At its core, gender-specific medicine is the science of how normal human biology differs between men and women and how the diagnosis and treatment of disease differs as a function of gender. Dr. Legato’s discoveries and those of her colleagues have led to a personalization of medicine that assists doctors worldwide in understanding the difference in normal function of men and women and in their sex-specific experiences of the same diseases.
She began her work in gender-specific medicine by authoring the first book on women and heart disease, The Female Heart: The Truth About Women and Coronary Artery Disease, which won the Blakeslee Award of the American Heart Association in 1992. Because of this research, the cardiovascular community began to include women in clinical trials affirming the fact that the risk factors, symptoms, and treatment of the same disease can be significantly different between the sexes. Convinced that the sex-specific differences in coronary artery disease were not unique, Dr. Legato began a wide-ranging survey of all medical specialties and in 2004, published the first textbook on gender-specific medicine, The Principles of Gender-Specific Medicine.

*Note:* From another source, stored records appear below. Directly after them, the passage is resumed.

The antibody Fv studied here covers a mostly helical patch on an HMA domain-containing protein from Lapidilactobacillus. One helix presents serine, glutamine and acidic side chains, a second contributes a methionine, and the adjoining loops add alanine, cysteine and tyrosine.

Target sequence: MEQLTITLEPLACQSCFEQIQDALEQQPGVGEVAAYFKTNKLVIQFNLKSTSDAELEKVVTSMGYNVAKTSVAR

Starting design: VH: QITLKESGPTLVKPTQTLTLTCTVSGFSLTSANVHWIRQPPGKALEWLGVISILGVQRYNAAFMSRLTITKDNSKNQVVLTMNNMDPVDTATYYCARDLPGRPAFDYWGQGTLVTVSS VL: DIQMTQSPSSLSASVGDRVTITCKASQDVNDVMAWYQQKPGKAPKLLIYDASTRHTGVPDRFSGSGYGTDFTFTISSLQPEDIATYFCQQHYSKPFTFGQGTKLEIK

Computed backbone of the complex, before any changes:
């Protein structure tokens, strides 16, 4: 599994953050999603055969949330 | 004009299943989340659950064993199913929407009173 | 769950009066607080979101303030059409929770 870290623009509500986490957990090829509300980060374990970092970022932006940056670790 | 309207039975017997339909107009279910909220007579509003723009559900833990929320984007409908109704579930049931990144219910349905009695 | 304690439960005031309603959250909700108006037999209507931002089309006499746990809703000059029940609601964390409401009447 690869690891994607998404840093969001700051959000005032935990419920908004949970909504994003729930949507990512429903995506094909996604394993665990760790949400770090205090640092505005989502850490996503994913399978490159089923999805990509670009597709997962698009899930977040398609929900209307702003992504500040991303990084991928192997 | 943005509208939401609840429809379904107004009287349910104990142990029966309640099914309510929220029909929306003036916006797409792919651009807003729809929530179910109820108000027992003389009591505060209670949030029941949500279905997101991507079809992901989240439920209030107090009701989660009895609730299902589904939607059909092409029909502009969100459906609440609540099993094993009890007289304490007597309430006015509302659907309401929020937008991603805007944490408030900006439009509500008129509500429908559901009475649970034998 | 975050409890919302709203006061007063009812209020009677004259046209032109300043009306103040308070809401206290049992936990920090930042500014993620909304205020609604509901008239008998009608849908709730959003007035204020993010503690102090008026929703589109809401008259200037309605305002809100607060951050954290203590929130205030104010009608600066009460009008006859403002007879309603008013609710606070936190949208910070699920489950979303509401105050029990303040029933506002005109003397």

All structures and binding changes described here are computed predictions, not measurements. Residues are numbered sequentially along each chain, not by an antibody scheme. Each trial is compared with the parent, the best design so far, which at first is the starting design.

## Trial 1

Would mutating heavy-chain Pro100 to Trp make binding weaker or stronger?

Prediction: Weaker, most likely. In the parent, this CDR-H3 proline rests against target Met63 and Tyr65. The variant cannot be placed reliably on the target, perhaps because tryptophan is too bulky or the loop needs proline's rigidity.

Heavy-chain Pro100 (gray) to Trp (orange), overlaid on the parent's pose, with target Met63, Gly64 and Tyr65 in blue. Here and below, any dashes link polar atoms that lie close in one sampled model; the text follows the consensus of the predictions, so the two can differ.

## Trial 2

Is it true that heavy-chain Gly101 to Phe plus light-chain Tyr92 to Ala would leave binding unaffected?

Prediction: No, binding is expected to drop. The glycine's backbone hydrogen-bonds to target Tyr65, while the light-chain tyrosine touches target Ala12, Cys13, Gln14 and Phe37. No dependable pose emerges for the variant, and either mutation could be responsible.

The second edition appeared in 2010 and the third edition, dedicated to explaining how gender impacts biomedical investigation in the genomic era, won the PROSE Award in Clinical Medicine from the Association of American Publishers in 2018. A fourth edition is forthcoming.

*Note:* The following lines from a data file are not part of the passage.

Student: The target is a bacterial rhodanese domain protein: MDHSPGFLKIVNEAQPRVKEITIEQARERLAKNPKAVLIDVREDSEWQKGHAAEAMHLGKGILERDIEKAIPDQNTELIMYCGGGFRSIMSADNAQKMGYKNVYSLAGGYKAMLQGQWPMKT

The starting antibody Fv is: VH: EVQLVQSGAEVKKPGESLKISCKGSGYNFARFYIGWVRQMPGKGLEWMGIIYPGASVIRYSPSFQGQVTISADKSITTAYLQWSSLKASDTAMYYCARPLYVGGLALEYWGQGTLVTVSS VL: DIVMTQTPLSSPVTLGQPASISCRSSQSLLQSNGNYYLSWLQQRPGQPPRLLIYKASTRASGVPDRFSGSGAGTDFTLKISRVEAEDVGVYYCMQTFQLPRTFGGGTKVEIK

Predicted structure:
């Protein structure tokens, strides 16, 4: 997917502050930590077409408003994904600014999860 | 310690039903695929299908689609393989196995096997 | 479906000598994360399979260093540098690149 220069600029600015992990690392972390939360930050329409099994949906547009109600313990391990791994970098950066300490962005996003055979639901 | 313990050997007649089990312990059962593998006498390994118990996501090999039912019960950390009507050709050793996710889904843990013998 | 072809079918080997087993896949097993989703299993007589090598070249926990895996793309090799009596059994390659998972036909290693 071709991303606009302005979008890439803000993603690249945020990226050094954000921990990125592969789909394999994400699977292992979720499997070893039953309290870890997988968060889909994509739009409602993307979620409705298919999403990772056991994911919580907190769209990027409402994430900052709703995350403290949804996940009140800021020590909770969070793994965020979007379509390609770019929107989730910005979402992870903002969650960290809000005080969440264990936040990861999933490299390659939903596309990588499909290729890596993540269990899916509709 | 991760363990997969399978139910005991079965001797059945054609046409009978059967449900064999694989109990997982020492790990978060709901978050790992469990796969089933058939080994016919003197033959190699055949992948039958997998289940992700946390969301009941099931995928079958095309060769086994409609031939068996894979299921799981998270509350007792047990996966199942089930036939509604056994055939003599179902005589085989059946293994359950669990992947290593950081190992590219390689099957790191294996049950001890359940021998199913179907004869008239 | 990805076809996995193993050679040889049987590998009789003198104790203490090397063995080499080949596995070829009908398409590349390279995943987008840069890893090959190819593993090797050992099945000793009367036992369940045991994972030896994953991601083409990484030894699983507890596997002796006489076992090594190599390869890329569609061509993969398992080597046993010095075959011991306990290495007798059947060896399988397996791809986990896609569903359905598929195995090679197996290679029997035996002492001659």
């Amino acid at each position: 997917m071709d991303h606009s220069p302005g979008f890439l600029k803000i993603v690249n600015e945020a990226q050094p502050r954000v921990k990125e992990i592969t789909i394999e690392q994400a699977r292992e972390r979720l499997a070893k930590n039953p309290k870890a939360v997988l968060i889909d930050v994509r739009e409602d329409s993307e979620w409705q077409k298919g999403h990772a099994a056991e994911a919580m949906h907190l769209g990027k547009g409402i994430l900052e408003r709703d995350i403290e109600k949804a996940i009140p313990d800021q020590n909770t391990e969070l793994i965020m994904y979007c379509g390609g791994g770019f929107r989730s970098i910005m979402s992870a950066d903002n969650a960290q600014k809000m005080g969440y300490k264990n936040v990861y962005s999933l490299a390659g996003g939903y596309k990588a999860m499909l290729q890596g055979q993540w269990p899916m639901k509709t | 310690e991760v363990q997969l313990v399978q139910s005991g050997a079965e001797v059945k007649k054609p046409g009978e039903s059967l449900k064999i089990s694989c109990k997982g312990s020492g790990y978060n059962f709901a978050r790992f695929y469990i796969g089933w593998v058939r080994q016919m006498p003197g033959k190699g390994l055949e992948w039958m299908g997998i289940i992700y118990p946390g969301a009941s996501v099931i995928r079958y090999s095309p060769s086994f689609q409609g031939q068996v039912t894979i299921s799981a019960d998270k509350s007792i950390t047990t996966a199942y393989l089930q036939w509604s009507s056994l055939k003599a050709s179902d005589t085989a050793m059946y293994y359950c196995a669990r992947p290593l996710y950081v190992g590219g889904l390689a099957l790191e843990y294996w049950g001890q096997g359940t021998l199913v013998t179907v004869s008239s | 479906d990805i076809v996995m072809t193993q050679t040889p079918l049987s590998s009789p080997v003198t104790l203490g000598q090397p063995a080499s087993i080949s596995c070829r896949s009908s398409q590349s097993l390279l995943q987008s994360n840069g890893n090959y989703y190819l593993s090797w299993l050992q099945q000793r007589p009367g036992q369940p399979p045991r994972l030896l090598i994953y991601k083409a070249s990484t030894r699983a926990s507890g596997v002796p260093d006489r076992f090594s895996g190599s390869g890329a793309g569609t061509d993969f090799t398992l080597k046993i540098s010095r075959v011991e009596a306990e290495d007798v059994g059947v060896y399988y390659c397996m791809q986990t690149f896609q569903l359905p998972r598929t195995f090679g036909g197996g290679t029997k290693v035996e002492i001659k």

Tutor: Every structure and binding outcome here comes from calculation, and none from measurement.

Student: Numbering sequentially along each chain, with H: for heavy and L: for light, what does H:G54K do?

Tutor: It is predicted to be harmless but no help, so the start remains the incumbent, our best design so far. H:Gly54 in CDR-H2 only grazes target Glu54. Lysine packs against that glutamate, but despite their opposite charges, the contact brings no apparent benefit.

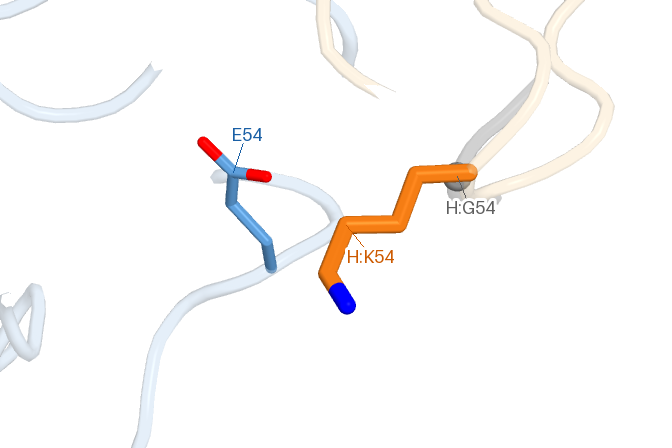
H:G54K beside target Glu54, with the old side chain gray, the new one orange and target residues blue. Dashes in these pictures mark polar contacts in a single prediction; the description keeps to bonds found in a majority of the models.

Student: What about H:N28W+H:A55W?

She also founded the first scientific journals publishing new studies in the field, The Journal of Gender-Specific Medicine, and a newer version, Gender Medicine, both listed in the Index Medicus of the National Library of Medicine. She has founded a third peer-reviewed, open access journal, Gender and the Genome, which focuses on the impact of biological sex on technology and its effects on human life.
Dr. Legato is the author of multiple works, including: What Women Need to Know (Simon & Schuster, 1997), Eve’s Rib (Harmony Books, 2002), Why Men Never Remember and Women Never Forget (Rodale, 2005), Why Men Die First (Palgrave, 2008), The International Society for Gender Medicine: History and Highlights (Academic Press, 2017), and most recently, The Plasticity of Sex (Academic Press, 2020). Her books have been translated into 28 languages to date.

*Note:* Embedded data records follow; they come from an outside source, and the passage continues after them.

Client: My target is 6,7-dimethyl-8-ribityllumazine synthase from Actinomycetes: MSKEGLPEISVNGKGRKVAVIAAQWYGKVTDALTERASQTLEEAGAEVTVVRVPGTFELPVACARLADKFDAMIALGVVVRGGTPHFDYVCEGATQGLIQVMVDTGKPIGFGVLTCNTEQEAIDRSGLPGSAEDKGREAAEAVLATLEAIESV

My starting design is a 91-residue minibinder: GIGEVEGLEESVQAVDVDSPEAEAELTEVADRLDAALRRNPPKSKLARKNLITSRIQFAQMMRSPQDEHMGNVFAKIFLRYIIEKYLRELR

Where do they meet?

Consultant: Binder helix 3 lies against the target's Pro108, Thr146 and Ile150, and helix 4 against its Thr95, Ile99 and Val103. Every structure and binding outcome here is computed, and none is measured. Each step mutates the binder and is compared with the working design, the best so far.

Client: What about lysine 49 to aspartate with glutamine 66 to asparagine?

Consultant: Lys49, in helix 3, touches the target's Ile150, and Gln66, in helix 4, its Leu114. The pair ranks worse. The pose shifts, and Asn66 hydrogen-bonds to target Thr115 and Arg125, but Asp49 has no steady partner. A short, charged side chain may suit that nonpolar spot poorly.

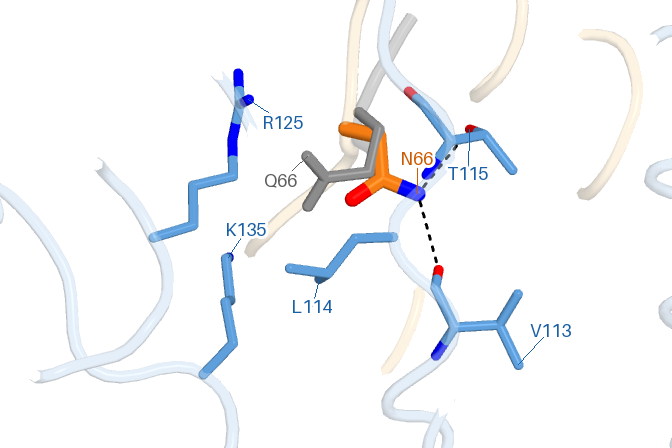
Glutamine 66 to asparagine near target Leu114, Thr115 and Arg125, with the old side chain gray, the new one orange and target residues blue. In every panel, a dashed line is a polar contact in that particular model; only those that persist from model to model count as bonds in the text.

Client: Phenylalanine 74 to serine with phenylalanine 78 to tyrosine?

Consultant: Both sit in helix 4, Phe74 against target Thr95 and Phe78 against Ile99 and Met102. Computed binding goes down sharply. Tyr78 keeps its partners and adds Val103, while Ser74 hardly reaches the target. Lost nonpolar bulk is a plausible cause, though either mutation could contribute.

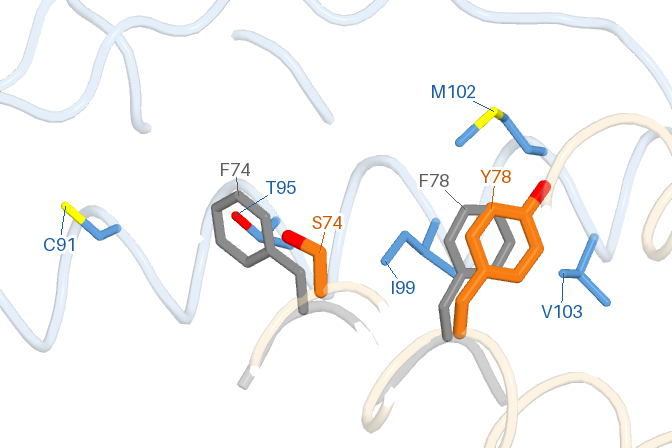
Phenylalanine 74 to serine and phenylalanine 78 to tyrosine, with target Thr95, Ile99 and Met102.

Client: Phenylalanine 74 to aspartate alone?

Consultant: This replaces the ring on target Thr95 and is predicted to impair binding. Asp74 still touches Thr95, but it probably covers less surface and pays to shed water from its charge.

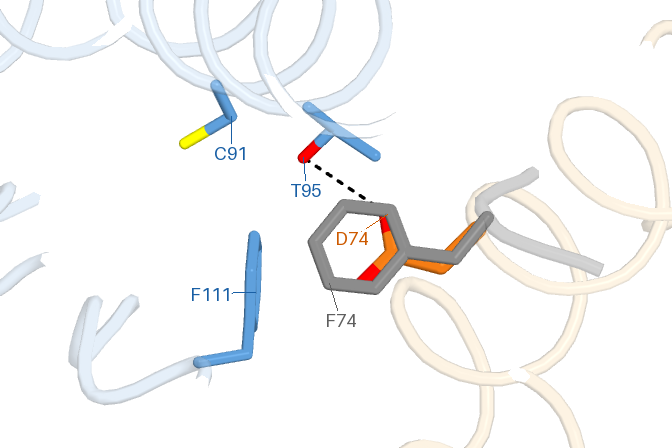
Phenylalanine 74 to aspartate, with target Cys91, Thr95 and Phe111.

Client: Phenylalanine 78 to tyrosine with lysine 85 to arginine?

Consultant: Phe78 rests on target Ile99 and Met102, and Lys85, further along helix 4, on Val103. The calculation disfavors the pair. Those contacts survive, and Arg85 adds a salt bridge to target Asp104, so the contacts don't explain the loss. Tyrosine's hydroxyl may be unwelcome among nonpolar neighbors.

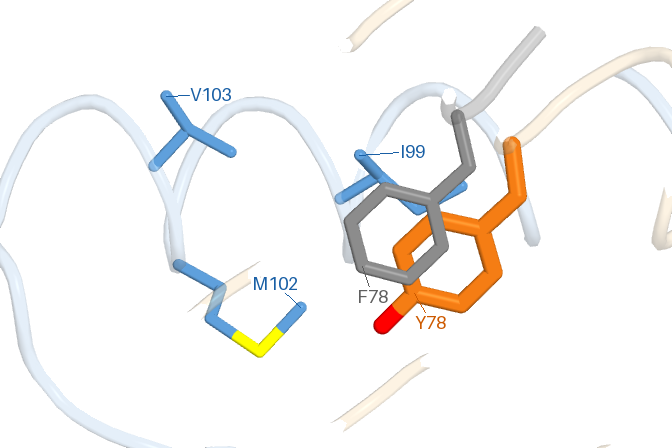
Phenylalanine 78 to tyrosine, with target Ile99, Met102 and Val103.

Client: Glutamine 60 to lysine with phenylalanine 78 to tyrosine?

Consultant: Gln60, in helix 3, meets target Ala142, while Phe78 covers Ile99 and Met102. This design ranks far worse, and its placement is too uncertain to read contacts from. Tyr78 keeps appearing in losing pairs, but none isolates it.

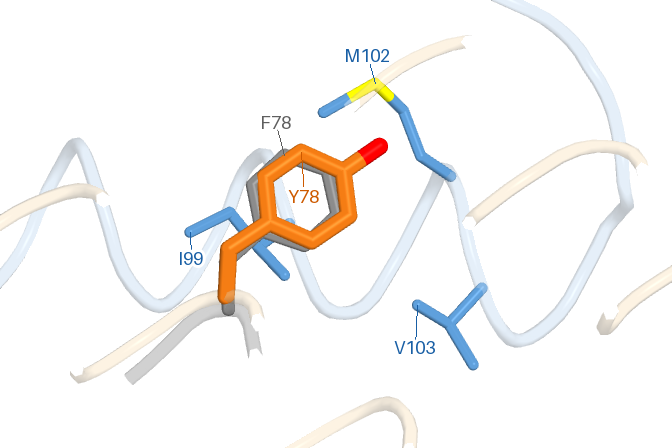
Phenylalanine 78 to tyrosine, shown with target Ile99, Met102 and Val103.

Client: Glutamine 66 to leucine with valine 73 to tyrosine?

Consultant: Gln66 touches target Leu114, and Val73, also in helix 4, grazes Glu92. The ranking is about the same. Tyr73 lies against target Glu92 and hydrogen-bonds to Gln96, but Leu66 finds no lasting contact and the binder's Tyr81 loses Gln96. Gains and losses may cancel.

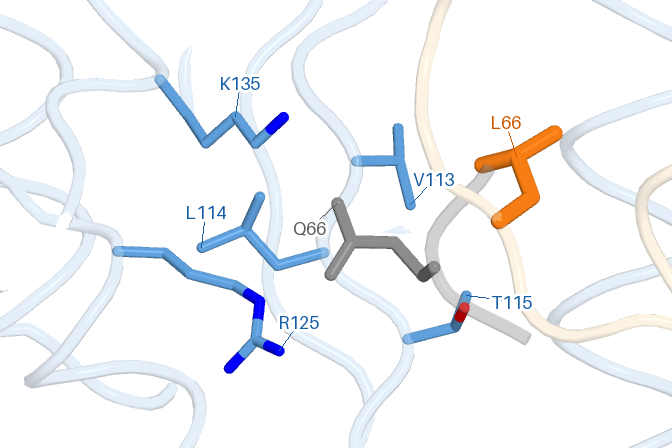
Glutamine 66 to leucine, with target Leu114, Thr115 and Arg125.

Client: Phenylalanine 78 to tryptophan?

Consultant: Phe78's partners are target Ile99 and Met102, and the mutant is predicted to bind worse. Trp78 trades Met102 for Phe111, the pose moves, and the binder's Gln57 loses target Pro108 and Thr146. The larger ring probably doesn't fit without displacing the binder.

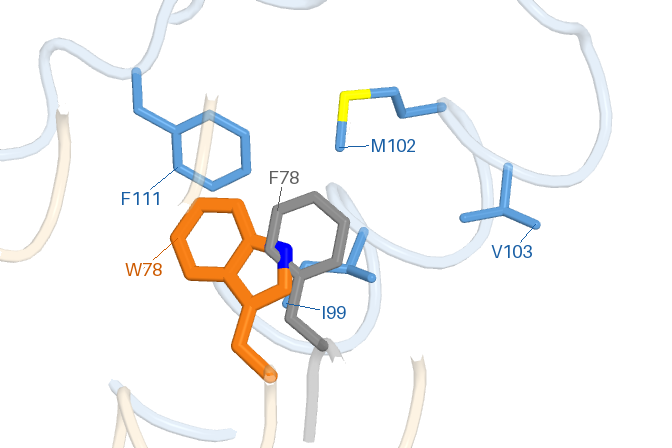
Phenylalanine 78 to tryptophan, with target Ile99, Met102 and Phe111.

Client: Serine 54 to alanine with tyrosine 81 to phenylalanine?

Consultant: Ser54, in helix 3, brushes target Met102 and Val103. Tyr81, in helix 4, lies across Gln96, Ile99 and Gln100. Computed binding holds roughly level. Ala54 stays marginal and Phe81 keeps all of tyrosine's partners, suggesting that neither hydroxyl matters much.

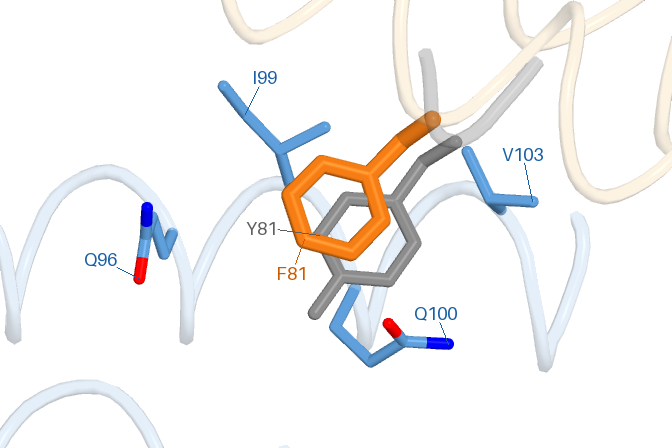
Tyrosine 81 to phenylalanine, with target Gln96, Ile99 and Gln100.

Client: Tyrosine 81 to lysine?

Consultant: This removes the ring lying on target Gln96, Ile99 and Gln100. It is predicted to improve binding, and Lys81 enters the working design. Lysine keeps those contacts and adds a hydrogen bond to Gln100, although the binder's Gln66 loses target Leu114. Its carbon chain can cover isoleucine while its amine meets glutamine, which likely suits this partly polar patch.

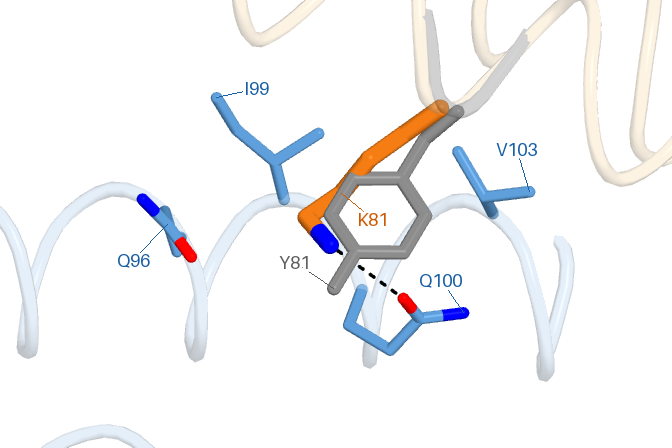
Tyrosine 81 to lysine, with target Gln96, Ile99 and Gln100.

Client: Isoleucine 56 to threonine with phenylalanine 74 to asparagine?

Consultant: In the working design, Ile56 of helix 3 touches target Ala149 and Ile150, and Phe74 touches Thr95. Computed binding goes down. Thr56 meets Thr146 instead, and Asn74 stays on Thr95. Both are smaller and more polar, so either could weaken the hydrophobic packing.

As an internationally respected authority on gender medicine, Dr. Legato has chaired symposia and made keynote addresses to world congresses in gender-specific medicine in Berlin, Israel, Italy, Japan, Panama, South Korea, Stockholm, and Vienna. In collaboration with the Menarini Foundation, she is co-chairing a symposium on epigenetics, Sex, Gender and Epigenetics: From Molecule to Bedside, to be held in Spring 2021 in Italy. She maintains one of the only gender-specific private practice in New York City, and she has earned recognition as one of the “Top Doctors in New York.”